== Task to complete ==
Among the entries below, one stretch runs from the line that contains "I31K is shown" through the line that contains "## Variant 3". Repeat that stretch exactly, ends included, and only that.

[Saved data entries]

━━━━━━━━━━━━━━━━━━━━━━━━━━━━━━

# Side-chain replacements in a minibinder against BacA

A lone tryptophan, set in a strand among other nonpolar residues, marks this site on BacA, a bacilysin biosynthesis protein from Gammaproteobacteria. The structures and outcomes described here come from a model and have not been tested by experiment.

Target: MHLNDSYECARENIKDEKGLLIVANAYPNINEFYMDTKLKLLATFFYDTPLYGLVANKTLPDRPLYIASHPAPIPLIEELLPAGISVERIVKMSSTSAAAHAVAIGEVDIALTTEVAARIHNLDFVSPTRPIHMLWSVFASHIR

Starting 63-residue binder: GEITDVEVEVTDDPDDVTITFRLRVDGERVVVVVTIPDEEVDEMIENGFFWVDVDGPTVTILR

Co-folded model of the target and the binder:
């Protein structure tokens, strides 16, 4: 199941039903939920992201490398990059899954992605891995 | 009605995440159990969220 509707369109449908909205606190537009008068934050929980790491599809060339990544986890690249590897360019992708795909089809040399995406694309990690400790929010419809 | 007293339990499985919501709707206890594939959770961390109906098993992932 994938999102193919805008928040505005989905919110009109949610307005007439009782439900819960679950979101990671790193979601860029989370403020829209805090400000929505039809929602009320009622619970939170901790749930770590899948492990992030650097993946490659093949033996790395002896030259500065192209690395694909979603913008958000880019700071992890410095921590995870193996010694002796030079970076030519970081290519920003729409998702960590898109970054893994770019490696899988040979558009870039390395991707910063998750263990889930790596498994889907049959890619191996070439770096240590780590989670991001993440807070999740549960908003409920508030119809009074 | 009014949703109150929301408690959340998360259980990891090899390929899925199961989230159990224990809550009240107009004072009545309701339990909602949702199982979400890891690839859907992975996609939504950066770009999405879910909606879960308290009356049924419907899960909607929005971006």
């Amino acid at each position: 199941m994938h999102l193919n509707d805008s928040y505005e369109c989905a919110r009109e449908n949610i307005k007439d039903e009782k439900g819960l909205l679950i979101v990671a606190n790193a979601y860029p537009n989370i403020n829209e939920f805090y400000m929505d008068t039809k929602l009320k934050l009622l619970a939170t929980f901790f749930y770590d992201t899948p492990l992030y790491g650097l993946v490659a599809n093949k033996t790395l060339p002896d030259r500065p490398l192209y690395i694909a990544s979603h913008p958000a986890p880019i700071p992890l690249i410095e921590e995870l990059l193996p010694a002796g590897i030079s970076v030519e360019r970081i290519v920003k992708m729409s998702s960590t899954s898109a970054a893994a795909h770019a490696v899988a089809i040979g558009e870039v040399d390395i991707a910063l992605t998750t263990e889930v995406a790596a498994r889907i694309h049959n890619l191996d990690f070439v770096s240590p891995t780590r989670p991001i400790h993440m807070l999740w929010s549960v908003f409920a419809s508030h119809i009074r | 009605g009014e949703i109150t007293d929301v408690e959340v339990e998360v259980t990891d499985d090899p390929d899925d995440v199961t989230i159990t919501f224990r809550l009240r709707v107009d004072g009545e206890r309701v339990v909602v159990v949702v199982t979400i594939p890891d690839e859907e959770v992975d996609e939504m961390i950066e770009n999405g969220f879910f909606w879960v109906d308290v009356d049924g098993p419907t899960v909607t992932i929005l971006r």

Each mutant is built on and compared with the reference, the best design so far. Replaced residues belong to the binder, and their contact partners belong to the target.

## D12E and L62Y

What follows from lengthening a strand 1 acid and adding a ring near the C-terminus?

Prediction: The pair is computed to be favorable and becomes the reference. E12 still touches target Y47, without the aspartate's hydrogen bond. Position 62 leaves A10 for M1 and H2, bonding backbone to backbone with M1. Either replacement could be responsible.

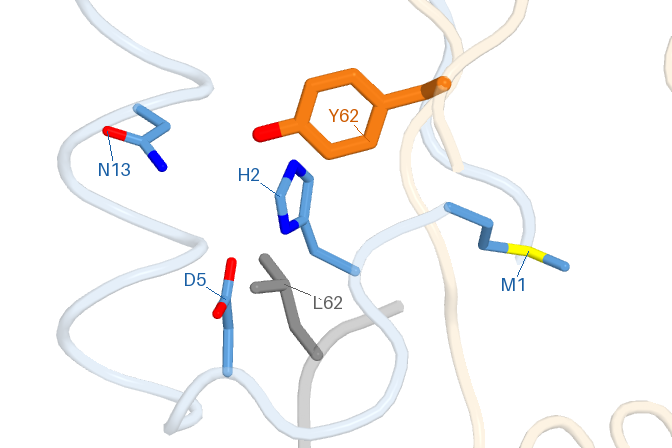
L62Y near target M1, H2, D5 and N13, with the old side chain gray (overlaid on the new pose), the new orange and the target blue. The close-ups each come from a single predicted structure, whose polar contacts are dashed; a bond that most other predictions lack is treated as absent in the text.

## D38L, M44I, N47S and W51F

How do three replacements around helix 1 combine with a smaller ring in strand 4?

━━━━━━━━━━━━━━━━━━━━━━━━━━━━━━

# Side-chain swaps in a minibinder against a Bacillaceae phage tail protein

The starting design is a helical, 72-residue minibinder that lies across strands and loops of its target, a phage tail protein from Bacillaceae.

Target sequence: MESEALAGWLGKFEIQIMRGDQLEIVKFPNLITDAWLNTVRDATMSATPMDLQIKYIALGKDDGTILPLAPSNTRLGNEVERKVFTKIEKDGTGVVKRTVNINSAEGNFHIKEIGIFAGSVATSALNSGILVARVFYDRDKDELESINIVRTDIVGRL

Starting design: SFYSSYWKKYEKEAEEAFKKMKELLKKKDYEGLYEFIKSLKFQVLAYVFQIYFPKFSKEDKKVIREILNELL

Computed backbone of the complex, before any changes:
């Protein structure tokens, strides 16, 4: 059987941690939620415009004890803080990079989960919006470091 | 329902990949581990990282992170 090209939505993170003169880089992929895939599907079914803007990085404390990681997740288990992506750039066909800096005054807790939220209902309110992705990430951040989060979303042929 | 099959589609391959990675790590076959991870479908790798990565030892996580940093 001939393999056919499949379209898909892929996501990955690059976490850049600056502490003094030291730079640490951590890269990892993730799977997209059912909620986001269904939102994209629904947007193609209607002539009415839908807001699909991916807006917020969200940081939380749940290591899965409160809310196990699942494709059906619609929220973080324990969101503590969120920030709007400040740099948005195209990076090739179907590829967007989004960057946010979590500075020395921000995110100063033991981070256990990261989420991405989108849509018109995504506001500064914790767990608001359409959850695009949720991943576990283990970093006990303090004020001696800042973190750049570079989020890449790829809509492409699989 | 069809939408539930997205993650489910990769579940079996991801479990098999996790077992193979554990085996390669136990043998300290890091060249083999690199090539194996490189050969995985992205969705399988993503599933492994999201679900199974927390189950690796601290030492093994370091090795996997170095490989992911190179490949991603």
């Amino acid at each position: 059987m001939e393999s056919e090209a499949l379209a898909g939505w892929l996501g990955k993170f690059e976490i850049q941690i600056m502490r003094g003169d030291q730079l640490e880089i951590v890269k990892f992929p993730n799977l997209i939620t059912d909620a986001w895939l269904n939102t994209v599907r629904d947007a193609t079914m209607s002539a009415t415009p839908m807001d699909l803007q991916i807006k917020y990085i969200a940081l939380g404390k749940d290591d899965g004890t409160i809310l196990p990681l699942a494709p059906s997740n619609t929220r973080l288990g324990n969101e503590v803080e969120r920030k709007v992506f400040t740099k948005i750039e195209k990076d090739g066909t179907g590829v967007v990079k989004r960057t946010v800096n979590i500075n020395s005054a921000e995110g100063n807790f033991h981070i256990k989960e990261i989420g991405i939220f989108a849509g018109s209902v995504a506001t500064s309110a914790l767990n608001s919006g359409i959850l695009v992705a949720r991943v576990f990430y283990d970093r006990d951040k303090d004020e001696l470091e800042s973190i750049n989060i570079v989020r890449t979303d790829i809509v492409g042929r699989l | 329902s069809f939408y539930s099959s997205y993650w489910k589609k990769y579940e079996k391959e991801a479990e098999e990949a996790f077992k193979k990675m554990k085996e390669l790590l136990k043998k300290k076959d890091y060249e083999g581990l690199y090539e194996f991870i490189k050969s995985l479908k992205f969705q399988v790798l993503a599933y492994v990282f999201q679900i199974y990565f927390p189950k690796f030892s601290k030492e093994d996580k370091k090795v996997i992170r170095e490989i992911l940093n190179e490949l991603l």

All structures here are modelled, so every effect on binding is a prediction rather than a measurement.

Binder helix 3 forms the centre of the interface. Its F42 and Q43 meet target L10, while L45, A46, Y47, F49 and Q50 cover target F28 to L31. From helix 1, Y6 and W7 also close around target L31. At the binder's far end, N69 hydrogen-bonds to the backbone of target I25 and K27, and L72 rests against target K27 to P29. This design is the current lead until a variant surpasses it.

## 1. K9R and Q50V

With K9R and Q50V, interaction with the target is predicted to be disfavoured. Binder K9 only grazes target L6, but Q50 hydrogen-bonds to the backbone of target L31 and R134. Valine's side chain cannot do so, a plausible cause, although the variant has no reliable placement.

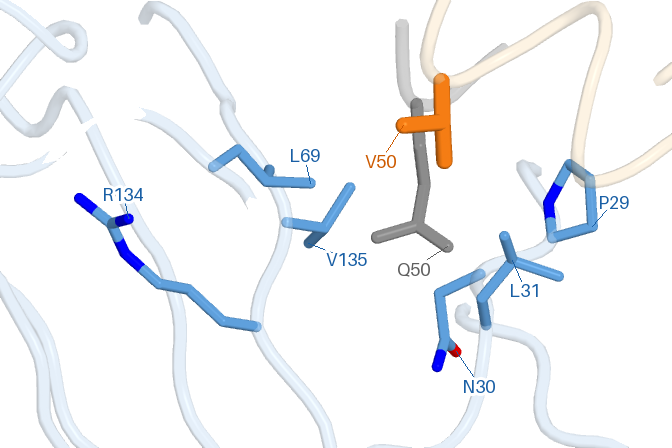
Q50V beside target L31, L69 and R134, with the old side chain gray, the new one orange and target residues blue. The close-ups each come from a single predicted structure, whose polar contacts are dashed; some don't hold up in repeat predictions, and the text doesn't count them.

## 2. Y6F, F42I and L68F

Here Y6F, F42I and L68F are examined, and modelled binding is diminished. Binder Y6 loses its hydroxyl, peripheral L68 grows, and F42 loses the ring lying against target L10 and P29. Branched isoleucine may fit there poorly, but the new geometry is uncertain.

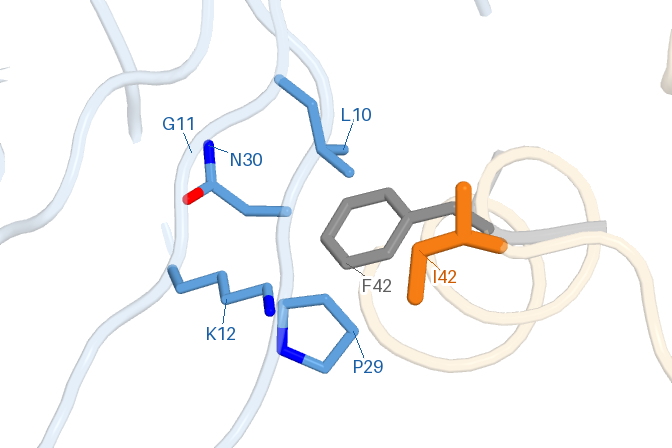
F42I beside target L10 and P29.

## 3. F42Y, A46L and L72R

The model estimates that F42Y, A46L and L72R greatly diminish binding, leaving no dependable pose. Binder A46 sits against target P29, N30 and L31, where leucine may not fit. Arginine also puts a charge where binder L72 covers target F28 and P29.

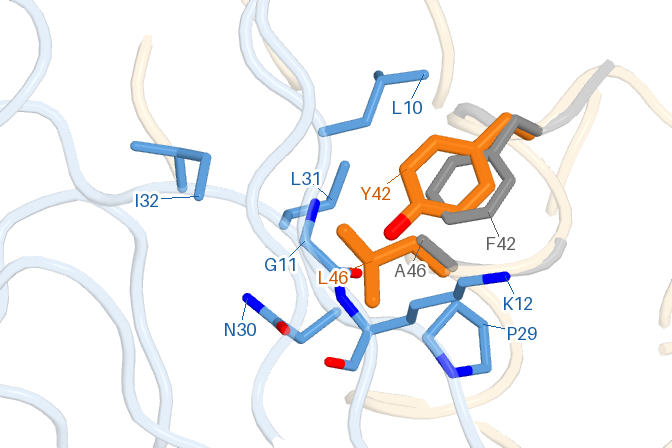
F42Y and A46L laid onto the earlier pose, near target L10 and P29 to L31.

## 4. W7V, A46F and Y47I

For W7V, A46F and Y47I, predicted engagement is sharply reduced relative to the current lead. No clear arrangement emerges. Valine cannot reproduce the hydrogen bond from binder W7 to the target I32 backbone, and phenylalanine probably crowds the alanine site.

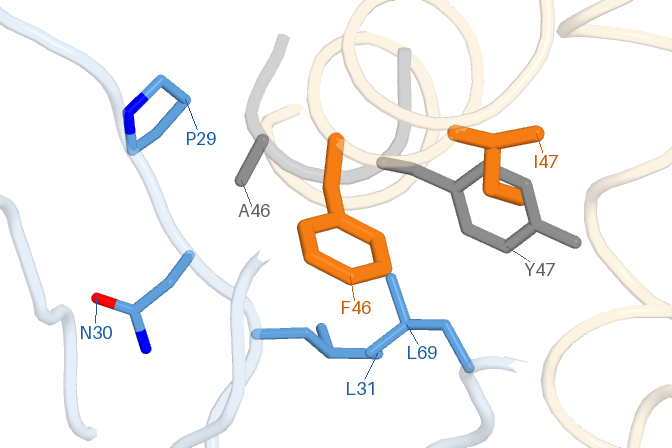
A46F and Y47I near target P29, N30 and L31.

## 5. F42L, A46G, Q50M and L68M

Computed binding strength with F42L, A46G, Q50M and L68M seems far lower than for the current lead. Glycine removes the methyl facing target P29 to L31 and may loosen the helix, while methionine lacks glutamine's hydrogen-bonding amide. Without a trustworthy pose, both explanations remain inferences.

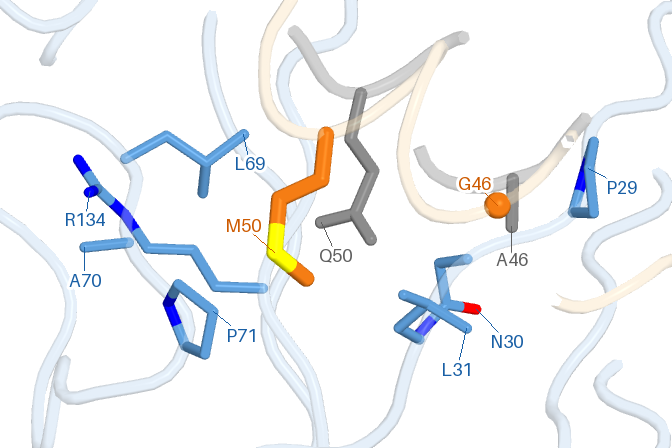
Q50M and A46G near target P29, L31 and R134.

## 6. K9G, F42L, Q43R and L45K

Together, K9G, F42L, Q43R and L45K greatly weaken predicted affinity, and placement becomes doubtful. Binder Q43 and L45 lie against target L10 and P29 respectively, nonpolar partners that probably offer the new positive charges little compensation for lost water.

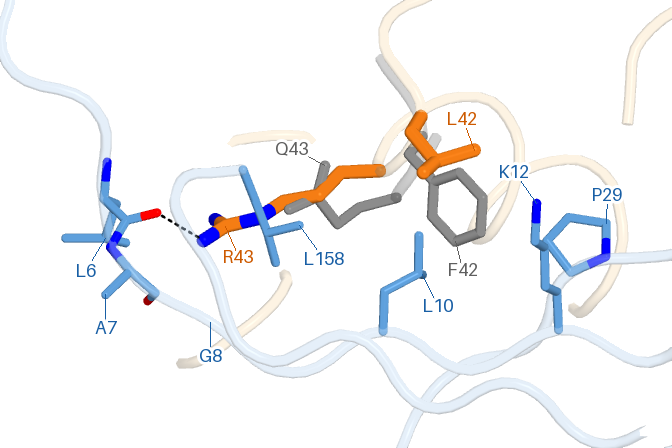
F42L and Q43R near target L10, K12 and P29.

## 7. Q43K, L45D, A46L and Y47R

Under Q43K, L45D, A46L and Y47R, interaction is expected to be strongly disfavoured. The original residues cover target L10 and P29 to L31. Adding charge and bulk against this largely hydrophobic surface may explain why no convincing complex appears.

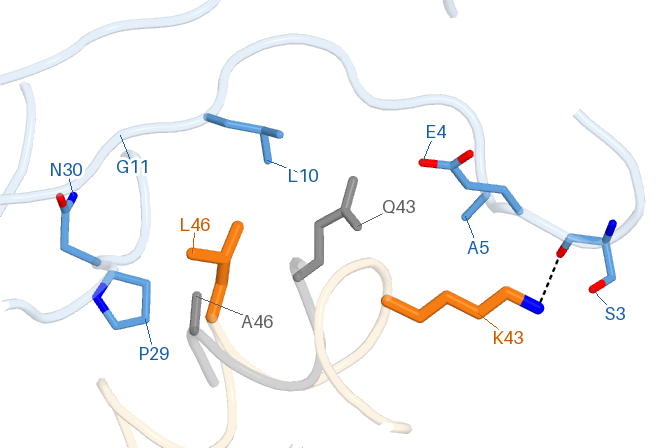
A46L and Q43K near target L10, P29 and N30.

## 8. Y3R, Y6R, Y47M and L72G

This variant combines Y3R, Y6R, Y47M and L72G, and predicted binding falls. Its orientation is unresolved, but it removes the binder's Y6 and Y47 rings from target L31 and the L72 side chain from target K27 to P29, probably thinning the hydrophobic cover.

━━━━━━━━━━━━━━━━━━━━━━━━━━━━━━

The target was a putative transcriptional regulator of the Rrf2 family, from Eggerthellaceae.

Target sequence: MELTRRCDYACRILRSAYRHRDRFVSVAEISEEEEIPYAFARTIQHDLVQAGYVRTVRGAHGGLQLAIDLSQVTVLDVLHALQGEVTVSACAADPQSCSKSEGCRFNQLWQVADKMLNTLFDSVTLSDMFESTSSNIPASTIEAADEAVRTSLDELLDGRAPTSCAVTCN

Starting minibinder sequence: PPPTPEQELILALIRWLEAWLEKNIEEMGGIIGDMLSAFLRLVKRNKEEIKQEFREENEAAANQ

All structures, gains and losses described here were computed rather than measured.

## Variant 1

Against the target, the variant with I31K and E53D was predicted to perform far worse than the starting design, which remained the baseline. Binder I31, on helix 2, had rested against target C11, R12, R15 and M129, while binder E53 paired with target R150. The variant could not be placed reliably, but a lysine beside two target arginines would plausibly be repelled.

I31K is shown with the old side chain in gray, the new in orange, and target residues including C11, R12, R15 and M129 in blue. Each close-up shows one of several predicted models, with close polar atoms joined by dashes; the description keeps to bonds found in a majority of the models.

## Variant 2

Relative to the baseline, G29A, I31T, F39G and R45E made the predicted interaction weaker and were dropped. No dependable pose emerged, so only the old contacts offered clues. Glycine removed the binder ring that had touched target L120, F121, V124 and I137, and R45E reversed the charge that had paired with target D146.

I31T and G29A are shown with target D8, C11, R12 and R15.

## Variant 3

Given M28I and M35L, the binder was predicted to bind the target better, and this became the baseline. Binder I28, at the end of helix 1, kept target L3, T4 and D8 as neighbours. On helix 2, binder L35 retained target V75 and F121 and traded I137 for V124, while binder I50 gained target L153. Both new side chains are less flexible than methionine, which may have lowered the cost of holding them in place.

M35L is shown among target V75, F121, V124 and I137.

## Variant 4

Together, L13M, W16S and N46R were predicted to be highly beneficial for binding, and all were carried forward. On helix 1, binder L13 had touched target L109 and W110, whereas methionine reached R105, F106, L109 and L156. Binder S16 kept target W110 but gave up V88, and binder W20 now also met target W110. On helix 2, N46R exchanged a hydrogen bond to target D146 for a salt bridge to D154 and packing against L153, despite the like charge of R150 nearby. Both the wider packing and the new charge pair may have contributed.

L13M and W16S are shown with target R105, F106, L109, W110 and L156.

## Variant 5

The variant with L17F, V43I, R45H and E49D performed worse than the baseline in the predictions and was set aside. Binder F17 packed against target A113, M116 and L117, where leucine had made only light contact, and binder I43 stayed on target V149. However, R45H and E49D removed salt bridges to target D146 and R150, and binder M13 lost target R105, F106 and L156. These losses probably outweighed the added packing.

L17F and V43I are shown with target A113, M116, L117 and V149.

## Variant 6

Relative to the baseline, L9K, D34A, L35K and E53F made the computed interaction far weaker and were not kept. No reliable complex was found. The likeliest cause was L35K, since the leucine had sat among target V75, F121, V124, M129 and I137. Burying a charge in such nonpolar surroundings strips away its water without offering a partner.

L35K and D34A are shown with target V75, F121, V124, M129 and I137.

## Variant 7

━━━━━━━━━━━━━━━━━━━━━━━━━━━━━━

== Expected answer ==
I31K is shown with the old side chain in gray, the new in orange, and target residues including C11, R12, R15 and M129 in blue. Each close-up shows one of several predicted models, with close polar atoms joined by dashes; the description keeps to bonds found in a majority of the models.

## Variant 2

Relative to the baseline, G29A, I31T, F39G and R45E made the predicted interaction weaker and were dropped. No dependable pose emerged, so only the old contacts offered clues. Glycine removed the binder ring that had touched target L120, F121, V124 and I137, and R45E reversed the charge that had paired with target D146.

I31T and G29A are shown with target D8, C11, R12 and R15.

## Variant 3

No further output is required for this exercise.